Por Miguel López Rivera, asociado de la AEPD Granada.
Una nueva plaga bíblica lleva amenazando desde hace algunos años la buena praxis periodística. A veces resultan sonrojantes, mas muchos pican en sus trampas víctimas de ese ser morboso y sugestivo que anida en nuestro interior llamado gusanillo. Por conseguir sus propósitos se superan cada día y arrastran un poco más el buen nombre de este oficio. Proliferan y parecen imparables, y aunque si bien toda profesión tiene sus luces y sus sombras, se han arrogado nuevo sistema de medios que reivindican persistentemente pese a poner en el alambre el rigor y la calidad de la información. En la tradición de la prensa existía la noble y sana costumbre de separar información y opinión. En el periodismo institucional, servilista, interesado y plagado de intereses espurios que se abre paso poco a poco todo eso es humo.
Sería injusto a la par que reprobable aseverar que todos los profesionales o medios de comunicación actúan así. Me atrevería a decir que ni siquiera la mayoría, pero sí un sector creciente de los mismos dispuesto a todo si los números le cuadran. Lo más preocupante es que están creando escuela. De la peor, dicho sea de paso. Su capacidad de atraer a ese jugoso, aunque no pocas veces envenenado, pastel llamado audiencia parece una poderosa fuerza de gravedad de la que es difícil escapar. Todo para la audiencia, pero sin la audiencia, que diría cualquier líder de este nuevo periodismo ilustrado en algún corrillo profesional.
Si de informar se trata; las fuentes, el contraste de los datos que se manejan o la más escrupulosa narración desinteresada se convierten en utopías en su argumentario. Si, por el contrario, el fin es opinar, abróchese el cinturón. Insultos, bulos, mentiras y ofensas veladas se confunden entre dosis catedralicias de cinismo. Sus frecuentes apelaciones a lo políticamente incorrecto, al lenguaje claro y sin cortapisas y al “alguien tenía que decirlo” enmascaran su verdadera pretensión: enmerdar la opinión pública para contentar a vaya usted a saber quién, o hacer subir esos índices de la perversión llamados share y rating a base de congregar a acólitos y a atónitos por igual frente al tubo de rayos catódicos, a las páginas impresas de un diario, al receptor de ondas hertzianas o a la pantalla táctil de un smartphone o tablet.

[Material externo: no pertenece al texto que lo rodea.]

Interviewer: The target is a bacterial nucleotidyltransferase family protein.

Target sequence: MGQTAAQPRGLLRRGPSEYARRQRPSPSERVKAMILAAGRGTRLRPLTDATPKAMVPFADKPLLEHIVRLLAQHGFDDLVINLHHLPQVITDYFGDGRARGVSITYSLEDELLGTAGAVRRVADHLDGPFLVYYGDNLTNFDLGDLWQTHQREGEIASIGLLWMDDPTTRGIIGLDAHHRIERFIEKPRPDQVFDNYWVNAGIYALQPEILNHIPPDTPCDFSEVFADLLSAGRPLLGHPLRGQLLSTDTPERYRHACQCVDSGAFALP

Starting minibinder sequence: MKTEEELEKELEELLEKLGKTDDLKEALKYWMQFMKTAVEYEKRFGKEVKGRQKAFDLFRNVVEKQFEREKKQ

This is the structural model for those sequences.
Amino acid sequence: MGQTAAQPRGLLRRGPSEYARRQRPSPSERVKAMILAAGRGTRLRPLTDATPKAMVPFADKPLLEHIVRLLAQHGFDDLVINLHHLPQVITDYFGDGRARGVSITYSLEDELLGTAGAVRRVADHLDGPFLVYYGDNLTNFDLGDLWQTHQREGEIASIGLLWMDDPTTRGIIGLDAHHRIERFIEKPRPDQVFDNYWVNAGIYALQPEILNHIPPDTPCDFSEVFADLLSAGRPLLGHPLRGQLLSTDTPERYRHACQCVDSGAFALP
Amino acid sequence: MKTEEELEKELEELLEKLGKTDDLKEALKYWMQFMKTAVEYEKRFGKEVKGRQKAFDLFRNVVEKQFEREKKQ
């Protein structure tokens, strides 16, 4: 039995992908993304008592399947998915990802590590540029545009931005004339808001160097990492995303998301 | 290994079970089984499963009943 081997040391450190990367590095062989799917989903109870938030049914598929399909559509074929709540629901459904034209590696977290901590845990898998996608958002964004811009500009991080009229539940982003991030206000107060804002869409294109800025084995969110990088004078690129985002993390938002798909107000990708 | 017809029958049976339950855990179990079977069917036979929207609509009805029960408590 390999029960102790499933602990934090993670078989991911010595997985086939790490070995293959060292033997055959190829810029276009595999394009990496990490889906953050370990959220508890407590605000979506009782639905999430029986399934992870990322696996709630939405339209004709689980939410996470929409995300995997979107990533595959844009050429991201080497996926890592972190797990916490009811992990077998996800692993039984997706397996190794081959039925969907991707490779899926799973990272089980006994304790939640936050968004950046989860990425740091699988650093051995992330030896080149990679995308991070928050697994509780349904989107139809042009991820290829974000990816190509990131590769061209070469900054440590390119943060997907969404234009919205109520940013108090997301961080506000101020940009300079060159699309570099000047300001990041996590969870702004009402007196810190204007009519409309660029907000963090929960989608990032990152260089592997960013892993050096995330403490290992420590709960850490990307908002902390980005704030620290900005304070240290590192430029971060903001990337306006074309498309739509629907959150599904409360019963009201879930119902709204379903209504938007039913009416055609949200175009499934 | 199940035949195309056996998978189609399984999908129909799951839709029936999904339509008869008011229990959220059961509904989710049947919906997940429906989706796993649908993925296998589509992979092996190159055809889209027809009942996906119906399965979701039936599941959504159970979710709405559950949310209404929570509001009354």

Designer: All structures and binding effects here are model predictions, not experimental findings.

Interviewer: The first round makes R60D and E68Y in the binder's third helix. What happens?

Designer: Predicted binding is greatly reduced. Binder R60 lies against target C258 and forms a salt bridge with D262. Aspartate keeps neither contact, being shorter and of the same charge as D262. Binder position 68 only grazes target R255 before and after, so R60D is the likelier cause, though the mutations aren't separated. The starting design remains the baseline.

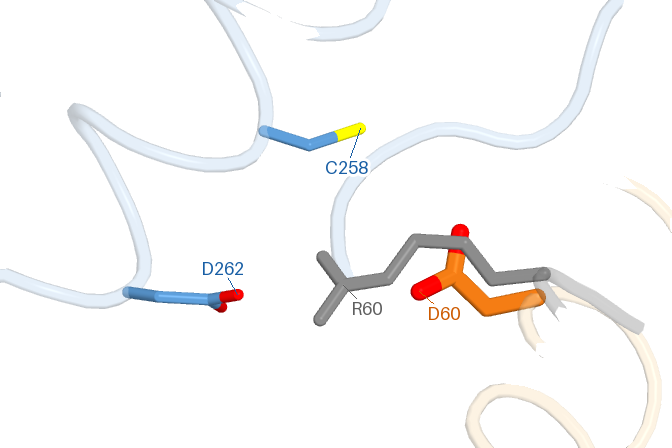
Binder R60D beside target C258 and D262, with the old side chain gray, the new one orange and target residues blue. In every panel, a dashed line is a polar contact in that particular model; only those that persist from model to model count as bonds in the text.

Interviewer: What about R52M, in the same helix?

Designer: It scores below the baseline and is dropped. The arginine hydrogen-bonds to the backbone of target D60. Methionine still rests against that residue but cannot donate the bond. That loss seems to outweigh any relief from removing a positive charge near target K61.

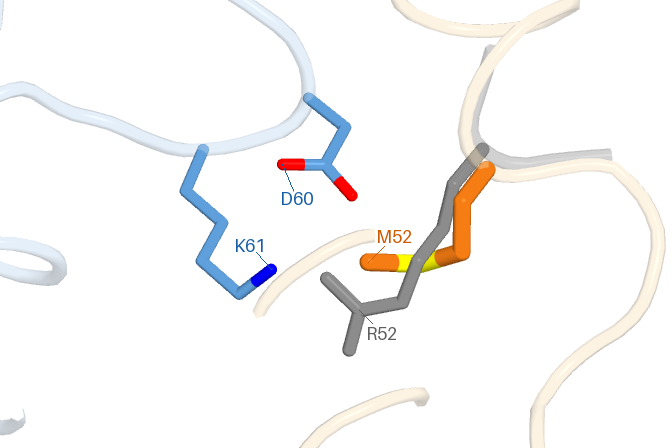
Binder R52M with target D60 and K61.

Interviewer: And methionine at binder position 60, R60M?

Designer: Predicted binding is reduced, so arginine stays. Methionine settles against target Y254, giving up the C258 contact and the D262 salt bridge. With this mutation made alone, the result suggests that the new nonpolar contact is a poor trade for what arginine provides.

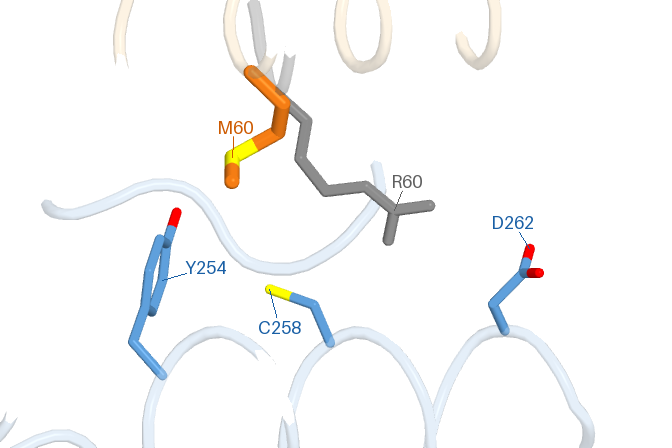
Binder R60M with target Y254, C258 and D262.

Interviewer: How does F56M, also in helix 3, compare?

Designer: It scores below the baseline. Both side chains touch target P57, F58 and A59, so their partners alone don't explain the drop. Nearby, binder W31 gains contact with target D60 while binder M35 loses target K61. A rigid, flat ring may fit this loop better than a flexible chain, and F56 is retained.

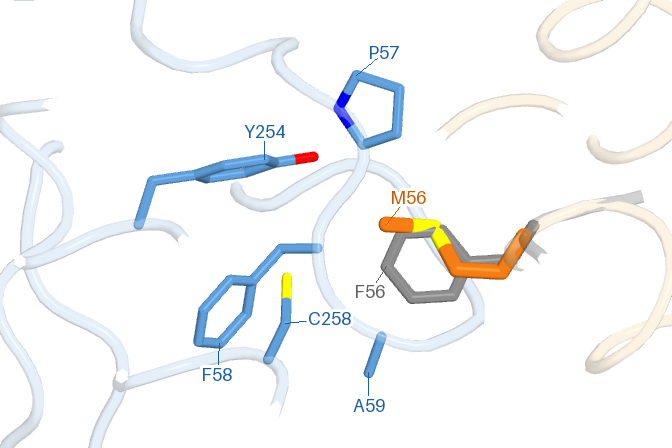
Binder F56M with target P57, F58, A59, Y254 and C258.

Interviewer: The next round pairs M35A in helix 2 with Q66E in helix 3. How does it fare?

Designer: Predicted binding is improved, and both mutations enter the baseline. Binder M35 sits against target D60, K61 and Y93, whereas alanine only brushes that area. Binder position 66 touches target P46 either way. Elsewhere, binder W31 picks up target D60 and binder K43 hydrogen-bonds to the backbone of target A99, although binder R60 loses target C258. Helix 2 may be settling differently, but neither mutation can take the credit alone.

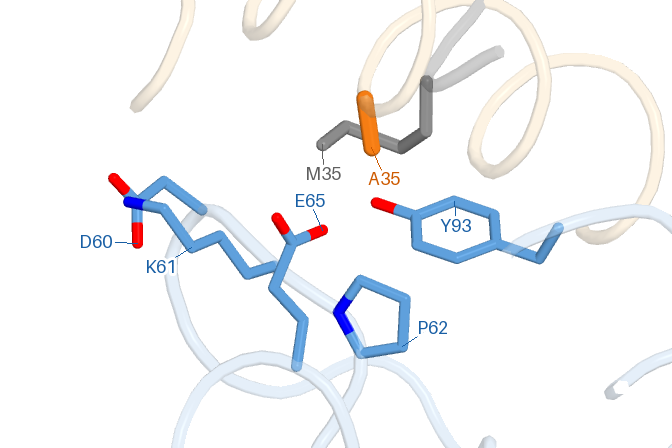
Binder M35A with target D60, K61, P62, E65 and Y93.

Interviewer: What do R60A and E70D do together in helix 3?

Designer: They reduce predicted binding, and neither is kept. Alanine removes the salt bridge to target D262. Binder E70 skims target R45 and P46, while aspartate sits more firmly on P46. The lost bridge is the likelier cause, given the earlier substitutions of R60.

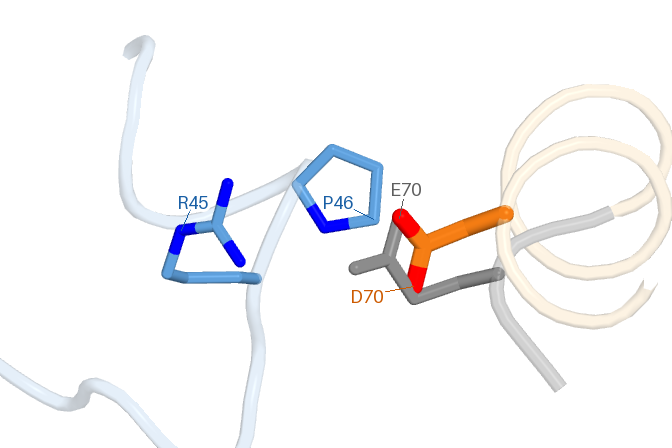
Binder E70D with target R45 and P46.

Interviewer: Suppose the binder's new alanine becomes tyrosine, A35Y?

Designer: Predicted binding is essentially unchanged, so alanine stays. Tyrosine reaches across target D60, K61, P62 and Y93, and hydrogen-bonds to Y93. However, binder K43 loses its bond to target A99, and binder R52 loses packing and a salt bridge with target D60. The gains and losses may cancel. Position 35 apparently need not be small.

Para comparar el modelo periodístico anglosajón con el español, un profesor de la universidad explicaba un día en su clase que cuando a un inglés se le pregunta, por ejemplo en una encuesta, por la prensa escrita, automáticamente se le viene a la cabeza el diario The Sun; mientras que cuando se hace lo propio con la televisión, un español siempre tendrá en mente ‘el tomate’, que a día de hoy podrían ser un amplio número de programas de la sobremesa. Perdonen la disección. No es muy paradigmático en la buena comprensión de los textos el construir oraciones tan largas, pero es que no se me ocurría mejor manera de explicar una realidad que parecía constatada hasta hace algunos años. Y es que dicha circunstancia vendría a evidenciar el liderazgo en estándares cualitativos de los periódicos españoles frente a los británicos, y lo mismo pero al contrario en el plano audiovisual. Lamentablemente la deriva también parece haber llegado a un sector de una prensa nacional cada vez más ‘bunkerizada’ y empeñada en convertir el espectro público en una casa de lenocinio que satisfaga sus intereses, con la inestimable ayuda del poder. Este último adquiere numerosas formas. A veces se enfunda la careta de la publicidad, capaz de darle la vuelta completa a la línea editorial de un medio respecto a un determinado tema por tal de no perderla; otras, en cambio, se decanta por las presiones, las amenazas y los chanchullos en un sector en el que hacer una verdadera labor de servicio público es cada día un poco más difícil.